───── EXERCISE MATERIAL

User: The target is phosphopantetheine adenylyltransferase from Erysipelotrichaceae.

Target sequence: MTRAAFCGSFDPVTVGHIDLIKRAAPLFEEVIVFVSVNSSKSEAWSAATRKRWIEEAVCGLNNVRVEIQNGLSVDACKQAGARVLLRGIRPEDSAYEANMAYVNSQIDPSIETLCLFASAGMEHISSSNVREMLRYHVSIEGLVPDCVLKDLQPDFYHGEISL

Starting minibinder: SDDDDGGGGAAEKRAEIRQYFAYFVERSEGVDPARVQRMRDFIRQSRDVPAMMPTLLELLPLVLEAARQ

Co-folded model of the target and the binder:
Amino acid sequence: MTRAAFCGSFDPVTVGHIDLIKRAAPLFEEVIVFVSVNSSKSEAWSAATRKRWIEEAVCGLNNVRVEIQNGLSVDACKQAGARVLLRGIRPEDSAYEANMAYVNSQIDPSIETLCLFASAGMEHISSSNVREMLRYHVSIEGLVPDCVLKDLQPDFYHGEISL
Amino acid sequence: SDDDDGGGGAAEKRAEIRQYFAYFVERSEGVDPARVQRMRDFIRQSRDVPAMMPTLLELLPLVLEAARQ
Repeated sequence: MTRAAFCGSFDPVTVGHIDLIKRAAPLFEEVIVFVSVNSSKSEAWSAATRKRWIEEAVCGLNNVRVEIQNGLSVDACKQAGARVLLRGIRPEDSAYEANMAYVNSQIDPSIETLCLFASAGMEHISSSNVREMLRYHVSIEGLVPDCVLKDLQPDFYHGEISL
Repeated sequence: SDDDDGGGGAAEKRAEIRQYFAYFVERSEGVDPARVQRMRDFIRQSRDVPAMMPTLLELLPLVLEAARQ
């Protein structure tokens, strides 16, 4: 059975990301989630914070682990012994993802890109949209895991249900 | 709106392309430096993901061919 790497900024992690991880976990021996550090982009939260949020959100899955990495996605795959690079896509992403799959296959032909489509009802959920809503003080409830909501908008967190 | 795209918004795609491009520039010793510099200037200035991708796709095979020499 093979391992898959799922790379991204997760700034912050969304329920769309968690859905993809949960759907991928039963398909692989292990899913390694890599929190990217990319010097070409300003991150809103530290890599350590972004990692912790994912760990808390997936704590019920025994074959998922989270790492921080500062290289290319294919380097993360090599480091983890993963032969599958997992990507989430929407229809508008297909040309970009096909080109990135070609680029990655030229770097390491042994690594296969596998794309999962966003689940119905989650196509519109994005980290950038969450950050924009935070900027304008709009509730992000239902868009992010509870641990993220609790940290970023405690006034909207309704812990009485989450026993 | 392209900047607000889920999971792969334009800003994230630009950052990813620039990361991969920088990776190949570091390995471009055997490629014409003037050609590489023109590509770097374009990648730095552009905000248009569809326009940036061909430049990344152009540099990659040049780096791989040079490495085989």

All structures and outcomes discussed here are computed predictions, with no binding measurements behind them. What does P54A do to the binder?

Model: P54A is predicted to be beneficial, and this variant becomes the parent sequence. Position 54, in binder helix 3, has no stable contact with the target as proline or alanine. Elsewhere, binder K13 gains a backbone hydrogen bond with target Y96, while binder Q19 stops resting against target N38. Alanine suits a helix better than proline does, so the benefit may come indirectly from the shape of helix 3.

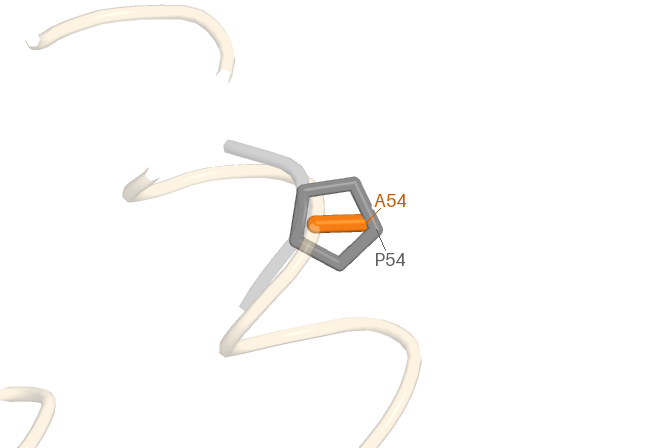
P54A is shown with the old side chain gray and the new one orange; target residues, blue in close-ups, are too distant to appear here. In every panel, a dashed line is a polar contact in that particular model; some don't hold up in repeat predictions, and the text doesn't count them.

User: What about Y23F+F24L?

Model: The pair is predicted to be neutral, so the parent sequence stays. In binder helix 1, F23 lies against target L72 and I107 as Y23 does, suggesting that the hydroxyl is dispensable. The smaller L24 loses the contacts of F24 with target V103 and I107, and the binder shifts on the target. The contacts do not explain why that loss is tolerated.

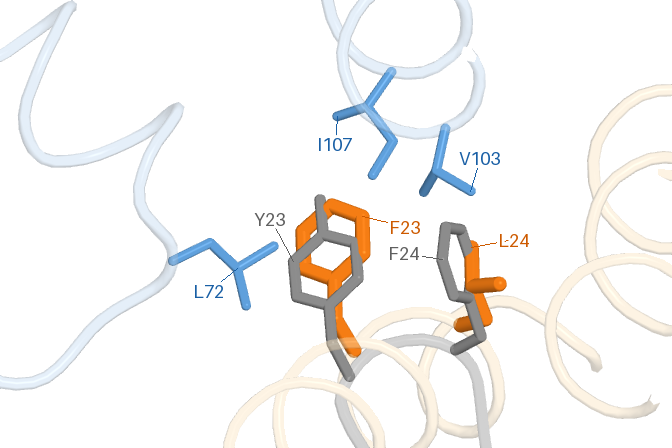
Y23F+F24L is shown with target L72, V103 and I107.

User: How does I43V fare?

──────────

Copy exactly and only this span: the line with "User: What about Y23F+F24L?" through the final line of the entries, both ends included, with the pictures left out.

• EXPECTED OUTPUT:
User: What about Y23F+F24L?

Model: The pair is predicted to be neutral, so the parent sequence stays. In binder helix 1, F23 lies against target L72 and I107 as Y23 does, suggesting that the hydroxyl is dispensable. The smaller L24 loses the contacts of F24 with target V103 and I107, and the binder shifts on the target. The contacts do not explain why that loss is tolerated.

Y23F+F24L is shown with target L72, V103 and I107.

User: How does I43V fare?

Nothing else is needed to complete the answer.